The investigational antibody used to treat President Trump shows it reduced viral load and medical visits.
Regeneron reported this week it had released further data including more than 500 additional patients showing the company's investigational antibody cocktail, REGN-COV2, reduced viral loads and medical visits. The visits were categorized as hospitalizations, emergency room, urgent care visits, and/or physician office/telemedicine visits.
"On the primary endpoint, the average daily change in viral load through day 7 (mean time-weighted average change from baseline) in patients with high viral load (defined as greater than107 copies/mL) was a 0.68 log10 copies/mL greater reduction with REGN-COV2 compared to placebo combined dose groups," the company said in a statement. "There was a 1.08 log greater reduction with REGN-COV2 treatment by day 5, which corresponds to REGN-COV2 patients having, on average, a greater than 10-fold reduction in viral load, compared to placebo."
For those patients taking the investigational therapy, they reduced medical visits by 57% through day 29 (2.8% combined dose groups; 6.5% placebo).
In addition, in patients with one or more risk factors who were taking REGN-COV2, they saw a 72% reduction in COVID-19 related medical visits. Risk factors included being over 50 years of age, a body mass index greater than 30, cardiovascular, metabolic, lung, liver or kidney disease, or immunocompromised status.
These results are from an ongoing phase 2/3 trial in the COVID-19 outpatient setting showing REGN-COV2 met its primary and key secondary endpoints.
“Today's analysis, involving more than 500 additional patients, prospectively confirms that REGN-COV2 can indeed significantly reduce viral load and further shows that these viral reductions are associated with a significant decrease in the need for further medical attention," George Yancopoulos, MD, PhD, president and chief scientific officer of Regeneron, said this week. "We continue to see the strongest effects in patients who are most at risk for poor outcomes due to high viral load, ineffective antibody immune response at baseline, or pre-existing risk factors."
The therapy is currently being reviewed by the US Food and Drug Administration (FDA) for an Emergency Use Authorization for low dose treatment in adults with mild-to-moderate COVID-19 who are at high risk for poor outcomes.
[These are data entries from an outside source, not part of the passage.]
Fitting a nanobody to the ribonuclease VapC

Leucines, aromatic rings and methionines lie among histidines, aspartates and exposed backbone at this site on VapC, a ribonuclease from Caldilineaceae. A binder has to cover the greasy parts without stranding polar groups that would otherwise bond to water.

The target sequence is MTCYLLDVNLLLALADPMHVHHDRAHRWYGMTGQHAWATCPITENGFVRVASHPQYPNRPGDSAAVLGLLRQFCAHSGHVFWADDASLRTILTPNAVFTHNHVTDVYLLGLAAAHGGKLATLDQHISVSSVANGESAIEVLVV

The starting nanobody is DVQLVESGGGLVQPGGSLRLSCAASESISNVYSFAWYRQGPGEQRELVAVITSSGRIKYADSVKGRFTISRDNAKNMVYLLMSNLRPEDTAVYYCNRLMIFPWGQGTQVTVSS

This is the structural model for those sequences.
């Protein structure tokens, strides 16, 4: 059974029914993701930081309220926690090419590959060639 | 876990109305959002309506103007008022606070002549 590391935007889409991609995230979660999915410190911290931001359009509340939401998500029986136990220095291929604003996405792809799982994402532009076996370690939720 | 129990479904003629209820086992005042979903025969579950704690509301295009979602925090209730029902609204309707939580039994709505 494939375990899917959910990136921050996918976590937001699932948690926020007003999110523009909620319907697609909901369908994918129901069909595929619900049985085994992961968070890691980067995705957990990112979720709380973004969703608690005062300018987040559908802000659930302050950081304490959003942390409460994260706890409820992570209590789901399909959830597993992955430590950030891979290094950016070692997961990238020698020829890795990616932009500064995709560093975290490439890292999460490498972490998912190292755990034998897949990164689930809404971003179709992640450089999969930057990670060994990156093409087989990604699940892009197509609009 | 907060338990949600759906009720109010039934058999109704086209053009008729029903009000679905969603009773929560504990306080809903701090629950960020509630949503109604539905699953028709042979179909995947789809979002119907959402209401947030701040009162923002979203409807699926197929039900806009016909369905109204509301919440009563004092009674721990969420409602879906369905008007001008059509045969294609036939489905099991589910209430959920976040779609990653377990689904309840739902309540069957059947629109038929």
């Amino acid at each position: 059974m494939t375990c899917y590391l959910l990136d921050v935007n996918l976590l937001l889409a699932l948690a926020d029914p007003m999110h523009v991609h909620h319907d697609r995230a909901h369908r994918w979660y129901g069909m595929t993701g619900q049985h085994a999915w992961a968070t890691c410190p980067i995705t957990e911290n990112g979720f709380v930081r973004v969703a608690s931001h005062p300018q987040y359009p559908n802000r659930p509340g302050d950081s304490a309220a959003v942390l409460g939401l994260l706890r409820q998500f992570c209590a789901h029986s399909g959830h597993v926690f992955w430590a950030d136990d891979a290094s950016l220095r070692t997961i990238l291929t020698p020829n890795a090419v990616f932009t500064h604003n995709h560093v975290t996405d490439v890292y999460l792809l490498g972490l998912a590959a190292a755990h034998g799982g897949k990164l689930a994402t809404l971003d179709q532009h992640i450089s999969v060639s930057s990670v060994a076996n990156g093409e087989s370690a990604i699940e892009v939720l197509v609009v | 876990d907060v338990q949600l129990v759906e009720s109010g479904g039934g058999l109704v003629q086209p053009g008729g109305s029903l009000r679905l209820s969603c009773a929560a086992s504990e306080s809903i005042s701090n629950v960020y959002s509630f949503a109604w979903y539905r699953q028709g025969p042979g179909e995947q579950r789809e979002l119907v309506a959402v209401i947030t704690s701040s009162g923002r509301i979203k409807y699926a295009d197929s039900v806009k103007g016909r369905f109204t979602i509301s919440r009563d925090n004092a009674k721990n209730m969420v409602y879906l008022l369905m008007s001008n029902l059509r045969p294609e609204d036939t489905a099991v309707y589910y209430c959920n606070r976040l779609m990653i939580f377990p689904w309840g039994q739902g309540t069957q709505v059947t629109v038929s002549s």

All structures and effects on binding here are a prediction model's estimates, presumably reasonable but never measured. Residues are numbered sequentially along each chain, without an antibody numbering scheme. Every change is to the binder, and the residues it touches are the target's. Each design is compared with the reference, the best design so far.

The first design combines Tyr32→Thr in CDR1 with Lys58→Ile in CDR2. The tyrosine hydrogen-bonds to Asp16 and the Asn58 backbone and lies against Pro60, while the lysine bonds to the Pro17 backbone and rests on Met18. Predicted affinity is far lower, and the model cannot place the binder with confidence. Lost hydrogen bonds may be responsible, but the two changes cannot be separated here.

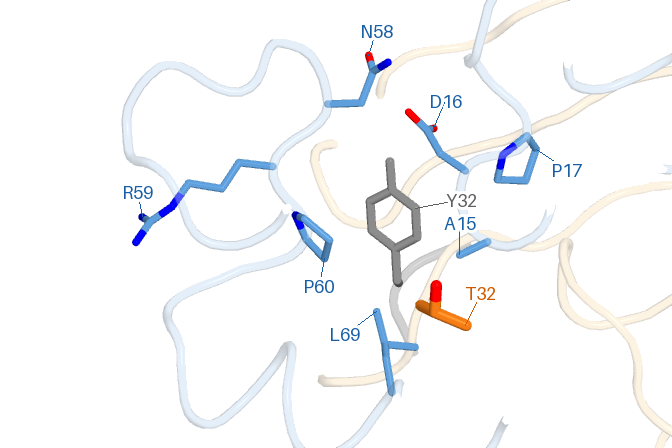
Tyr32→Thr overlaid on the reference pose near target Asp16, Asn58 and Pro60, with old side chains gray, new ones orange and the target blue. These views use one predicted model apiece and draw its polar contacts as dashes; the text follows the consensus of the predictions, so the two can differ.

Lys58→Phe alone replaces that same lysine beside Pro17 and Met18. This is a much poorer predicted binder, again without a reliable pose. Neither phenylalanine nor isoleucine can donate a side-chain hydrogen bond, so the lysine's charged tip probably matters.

The company has shared this new data with the federal agency.
This is also the same therapy President Trump was treated with earlier this month when he was hospitalized.
"The company’s current priority is to maintain a sufficient supply of REGN-COV2 in order to conduct rigorous clinical trials that fully evaluate its safety and efficacy," Regeneron wrote at that time. "In addition to the clinical trial supply and product being manufactured under an agreement with the U.S. government, there is limited product available for compassionate use requests that have been approved under rare, exceptional circumstances on a case-by-case basis."